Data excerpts
● ● ● ●
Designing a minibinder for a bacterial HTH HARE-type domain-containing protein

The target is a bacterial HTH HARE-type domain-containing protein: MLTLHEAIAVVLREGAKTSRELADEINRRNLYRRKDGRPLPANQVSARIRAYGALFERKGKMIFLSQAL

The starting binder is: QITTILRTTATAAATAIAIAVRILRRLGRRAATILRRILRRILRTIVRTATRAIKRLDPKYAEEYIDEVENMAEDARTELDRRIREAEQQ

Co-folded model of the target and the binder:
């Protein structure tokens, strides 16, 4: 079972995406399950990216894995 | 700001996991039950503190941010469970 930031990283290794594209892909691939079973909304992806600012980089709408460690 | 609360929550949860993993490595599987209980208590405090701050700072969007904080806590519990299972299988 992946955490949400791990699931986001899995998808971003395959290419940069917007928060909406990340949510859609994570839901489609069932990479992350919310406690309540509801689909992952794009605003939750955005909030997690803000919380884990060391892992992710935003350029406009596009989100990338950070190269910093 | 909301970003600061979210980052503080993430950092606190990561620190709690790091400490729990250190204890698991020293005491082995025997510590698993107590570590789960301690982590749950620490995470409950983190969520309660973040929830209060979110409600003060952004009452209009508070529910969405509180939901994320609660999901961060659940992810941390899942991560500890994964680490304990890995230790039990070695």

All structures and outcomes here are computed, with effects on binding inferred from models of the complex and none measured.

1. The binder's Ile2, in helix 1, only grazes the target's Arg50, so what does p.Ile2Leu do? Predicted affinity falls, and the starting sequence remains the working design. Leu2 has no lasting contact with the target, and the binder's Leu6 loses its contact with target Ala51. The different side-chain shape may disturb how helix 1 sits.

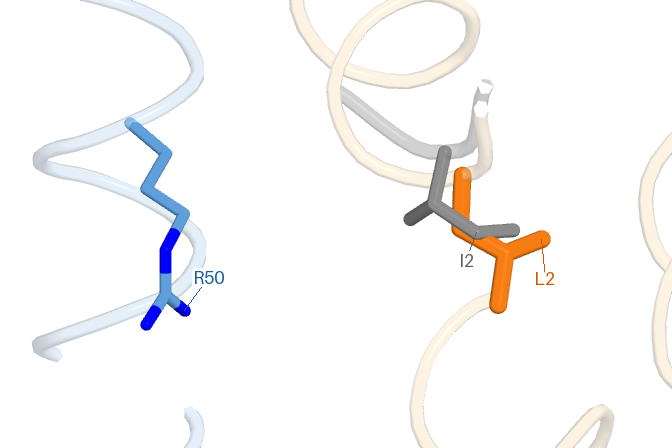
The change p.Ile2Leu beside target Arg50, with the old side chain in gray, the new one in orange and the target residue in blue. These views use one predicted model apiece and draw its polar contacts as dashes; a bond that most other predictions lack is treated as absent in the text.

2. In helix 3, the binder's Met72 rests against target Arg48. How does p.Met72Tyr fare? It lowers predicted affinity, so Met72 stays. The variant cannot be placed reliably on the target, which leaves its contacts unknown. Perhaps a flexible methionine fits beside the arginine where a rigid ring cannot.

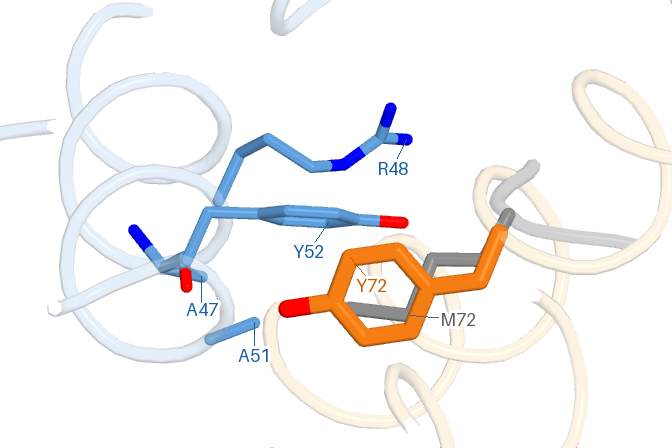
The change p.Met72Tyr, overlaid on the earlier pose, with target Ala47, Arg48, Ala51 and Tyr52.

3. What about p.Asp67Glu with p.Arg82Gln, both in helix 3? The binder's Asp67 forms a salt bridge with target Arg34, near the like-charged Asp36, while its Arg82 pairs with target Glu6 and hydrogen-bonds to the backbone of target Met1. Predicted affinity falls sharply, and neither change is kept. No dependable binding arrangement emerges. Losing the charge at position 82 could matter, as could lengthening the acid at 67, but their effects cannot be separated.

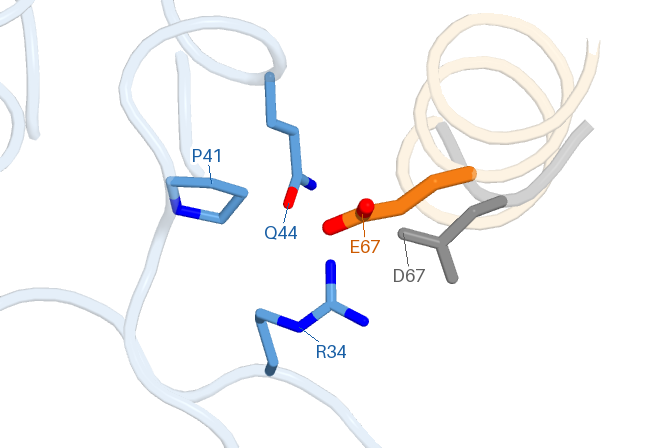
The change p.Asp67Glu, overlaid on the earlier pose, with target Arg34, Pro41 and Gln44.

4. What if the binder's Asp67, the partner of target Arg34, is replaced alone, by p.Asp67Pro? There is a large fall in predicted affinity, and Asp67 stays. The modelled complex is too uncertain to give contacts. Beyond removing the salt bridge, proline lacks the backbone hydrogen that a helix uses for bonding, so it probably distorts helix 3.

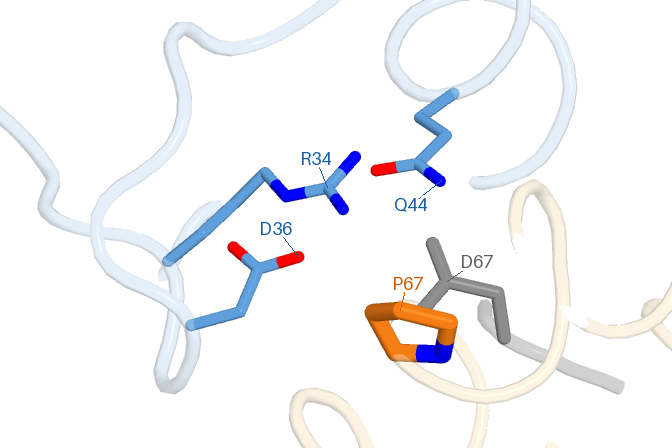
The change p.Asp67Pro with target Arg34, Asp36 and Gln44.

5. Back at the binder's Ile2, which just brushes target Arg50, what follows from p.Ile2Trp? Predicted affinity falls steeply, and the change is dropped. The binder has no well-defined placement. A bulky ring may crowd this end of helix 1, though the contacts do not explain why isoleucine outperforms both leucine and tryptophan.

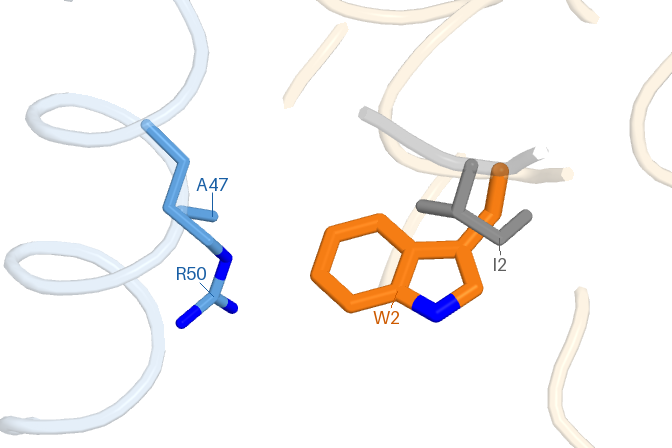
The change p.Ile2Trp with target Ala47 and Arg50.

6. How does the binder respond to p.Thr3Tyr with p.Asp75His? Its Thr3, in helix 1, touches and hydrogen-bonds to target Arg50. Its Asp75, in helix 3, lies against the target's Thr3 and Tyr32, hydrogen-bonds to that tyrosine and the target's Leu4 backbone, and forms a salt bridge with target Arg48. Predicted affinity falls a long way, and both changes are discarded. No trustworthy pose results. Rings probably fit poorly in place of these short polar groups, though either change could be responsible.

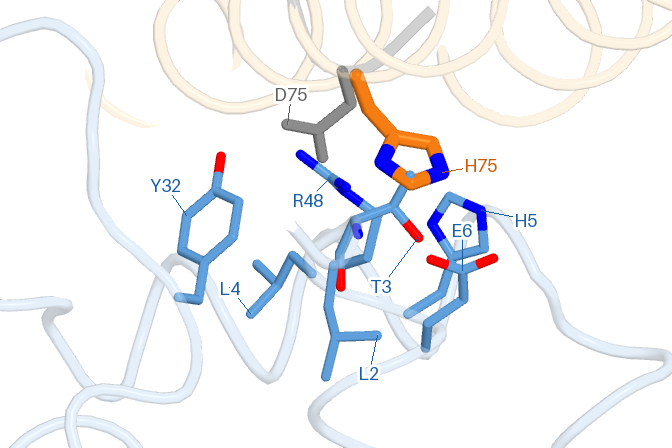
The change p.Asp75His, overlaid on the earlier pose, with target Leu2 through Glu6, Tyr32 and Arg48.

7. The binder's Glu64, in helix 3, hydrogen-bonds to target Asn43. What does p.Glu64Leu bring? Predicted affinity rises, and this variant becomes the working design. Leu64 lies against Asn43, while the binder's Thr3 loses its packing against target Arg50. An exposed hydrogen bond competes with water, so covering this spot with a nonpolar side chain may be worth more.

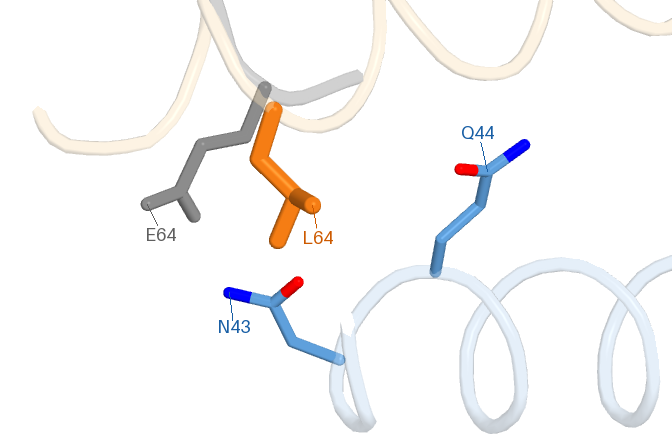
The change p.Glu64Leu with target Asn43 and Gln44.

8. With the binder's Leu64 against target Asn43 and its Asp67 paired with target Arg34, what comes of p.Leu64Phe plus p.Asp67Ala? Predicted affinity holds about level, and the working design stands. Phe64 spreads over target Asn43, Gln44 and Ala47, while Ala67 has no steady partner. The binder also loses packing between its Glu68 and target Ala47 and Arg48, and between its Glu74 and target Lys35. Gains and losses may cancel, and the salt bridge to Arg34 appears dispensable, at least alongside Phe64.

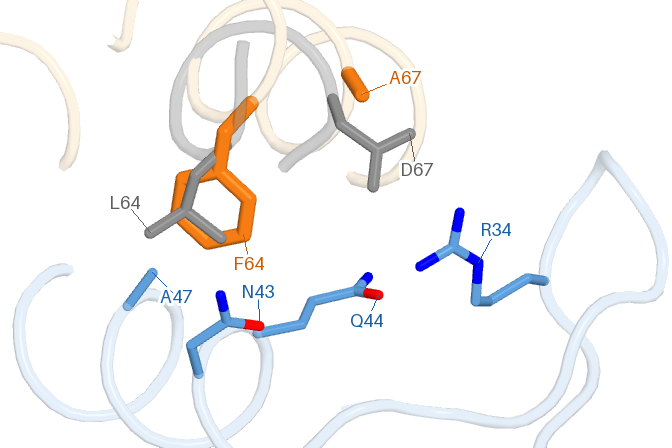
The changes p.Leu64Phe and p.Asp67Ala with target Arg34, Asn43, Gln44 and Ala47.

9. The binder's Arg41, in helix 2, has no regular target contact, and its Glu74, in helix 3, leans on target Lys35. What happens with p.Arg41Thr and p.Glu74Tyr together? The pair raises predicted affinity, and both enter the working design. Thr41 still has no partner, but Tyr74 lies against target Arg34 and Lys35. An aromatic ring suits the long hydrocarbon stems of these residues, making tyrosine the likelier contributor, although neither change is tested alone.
● ● ● ●
PROBLEM: Retype all records exactly as shown above, images excluded.

EXERCISE RESULT:
Designing a minibinder for a bacterial HTH HARE-type domain-containing protein

The target is a bacterial HTH HARE-type domain-containing protein: MLTLHEAIAVVLREGAKTSRELADEINRRNLYRRKDGRPLPANQVSARIRAYGALFERKGKMIFLSQAL

The starting binder is: QITTILRTTATAAATAIAIAVRILRRLGRRAATILRRILRRILRTIVRTATRAIKRLDPKYAEEYIDEVENMAEDARTELDRRIREAEQQ

Co-folded model of the target and the binder:
């Protein structure tokens, strides 16, 4: 079972995406399950990216894995 | 700001996991039950503190941010469970 930031990283290794594209892909691939079973909304992806600012980089709408460690 | 609360929550949860993993490595599987209980208590405090701050700072969007904080806590519990299972299988 992946955490949400791990699931986001899995998808971003395959290419940069917007928060909406990340949510859609994570839901489609069932990479992350919310406690309540509801689909992952794009605003939750955005909030997690803000919380884990060391892992992710935003350029406009596009989100990338950070190269910093 | 909301970003600061979210980052503080993430950092606190990561620190709690790091400490729990250190204890698991020293005491082995025997510590698993107590570590789960301690982590749950620490995470409950983190969520309660973040929830209060979110409600003060952004009452209009508070529910969405509180939901994320609660999901961060659940992810941390899942991560500890994964680490304990890995230790039990070695």

All structures and outcomes here are computed, with effects on binding inferred from models of the complex and none measured.

1. The binder's Ile2, in helix 1, only grazes the target's Arg50, so what does p.Ile2Leu do? Predicted affinity falls, and the starting sequence remains the working design. Leu2 has no lasting contact with the target, and the binder's Leu6 loses its contact with target Ala51. The different side-chain shape may disturb how helix 1 sits.

The change p.Ile2Leu beside target Arg50, with the old side chain in gray, the new one in orange and the target residue in blue. These views use one predicted model apiece and draw its polar contacts as dashes; a bond that most other predictions lack is treated as absent in the text.

2. In helix 3, the binder's Met72 rests against target Arg48. How does p.Met72Tyr fare? It lowers predicted affinity, so Met72 stays. The variant cannot be placed reliably on the target, which leaves its contacts unknown. Perhaps a flexible methionine fits beside the arginine where a rigid ring cannot.

The change p.Met72Tyr, overlaid on the earlier pose, with target Ala47, Arg48, Ala51 and Tyr52.

3. What about p.Asp67Glu with p.Arg82Gln, both in helix 3? The binder's Asp67 forms a salt bridge with target Arg34, near the like-charged Asp36, while its Arg82 pairs with target Glu6 and hydrogen-bonds to the backbone of target Met1. Predicted affinity falls sharply, and neither change is kept. No dependable binding arrangement emerges. Losing the charge at position 82 could matter, as could lengthening the acid at 67, but their effects cannot be separated.

The change p.Asp67Glu, overlaid on the earlier pose, with target Arg34, Pro41 and Gln44.

4. What if the binder's Asp67, the partner of target Arg34, is replaced alone, by p.Asp67Pro? There is a large fall in predicted affinity, and Asp67 stays. The modelled complex is too uncertain to give contacts. Beyond removing the salt bridge, proline lacks the backbone hydrogen that a helix uses for bonding, so it probably distorts helix 3.

The change p.Asp67Pro with target Arg34, Asp36 and Gln44.

5. Back at the binder's Ile2, which just brushes target Arg50, what follows from p.Ile2Trp? Predicted affinity falls steeply, and the change is dropped. The binder has no well-defined placement. A bulky ring may crowd this end of helix 1, though the contacts do not explain why isoleucine outperforms both leucine and tryptophan.

The change p.Ile2Trp with target Ala47 and Arg50.

6. How does the binder respond to p.Thr3Tyr with p.Asp75His? Its Thr3, in helix 1, touches and hydrogen-bonds to target Arg50. Its Asp75, in helix 3, lies against the target's Thr3 and Tyr32, hydrogen-bonds to that tyrosine and the target's Leu4 backbone, and forms a salt bridge with target Arg48. Predicted affinity falls a long way, and both changes are discarded. No trustworthy pose results. Rings probably fit poorly in place of these short polar groups, though either change could be responsible.

The change p.Asp75His, overlaid on the earlier pose, with target Leu2 through Glu6, Tyr32 and Arg48.

7. The binder's Glu64, in helix 3, hydrogen-bonds to target Asn43. What does p.Glu64Leu bring? Predicted affinity rises, and this variant becomes the working design. Leu64 lies against Asn43, while the binder's Thr3 loses its packing against target Arg50. An exposed hydrogen bond competes with water, so covering this spot with a nonpolar side chain may be worth more.

The change p.Glu64Leu with target Asn43 and Gln44.

8. With the binder's Leu64 against target Asn43 and its Asp67 paired with target Arg34, what comes of p.Leu64Phe plus p.Asp67Ala? Predicted affinity holds about level, and the working design stands. Phe64 spreads over target Asn43, Gln44 and Ala47, while Ala67 has no steady partner. The binder also loses packing between its Glu68 and target Ala47 and Arg48, and between its Glu74 and target Lys35. Gains and losses may cancel, and the salt bridge to Arg34 appears dispensable, at least alongside Phe64.

The changes p.Leu64Phe and p.Asp67Ala with target Arg34, Asn43, Gln44 and Ala47.

9. The binder's Arg41, in helix 2, has no regular target contact, and its Glu74, in helix 3, leans on target Lys35. What happens with p.Arg41Thr and p.Glu74Tyr together? The pair raises predicted affinity, and both enter the working design. Thr41 still has no partner, but Tyr74 lies against target Arg34 and Lys35. An aromatic ring suits the long hydrocarbon stems of these residues, making tyrosine the likelier contributor, although neither change is tested alone.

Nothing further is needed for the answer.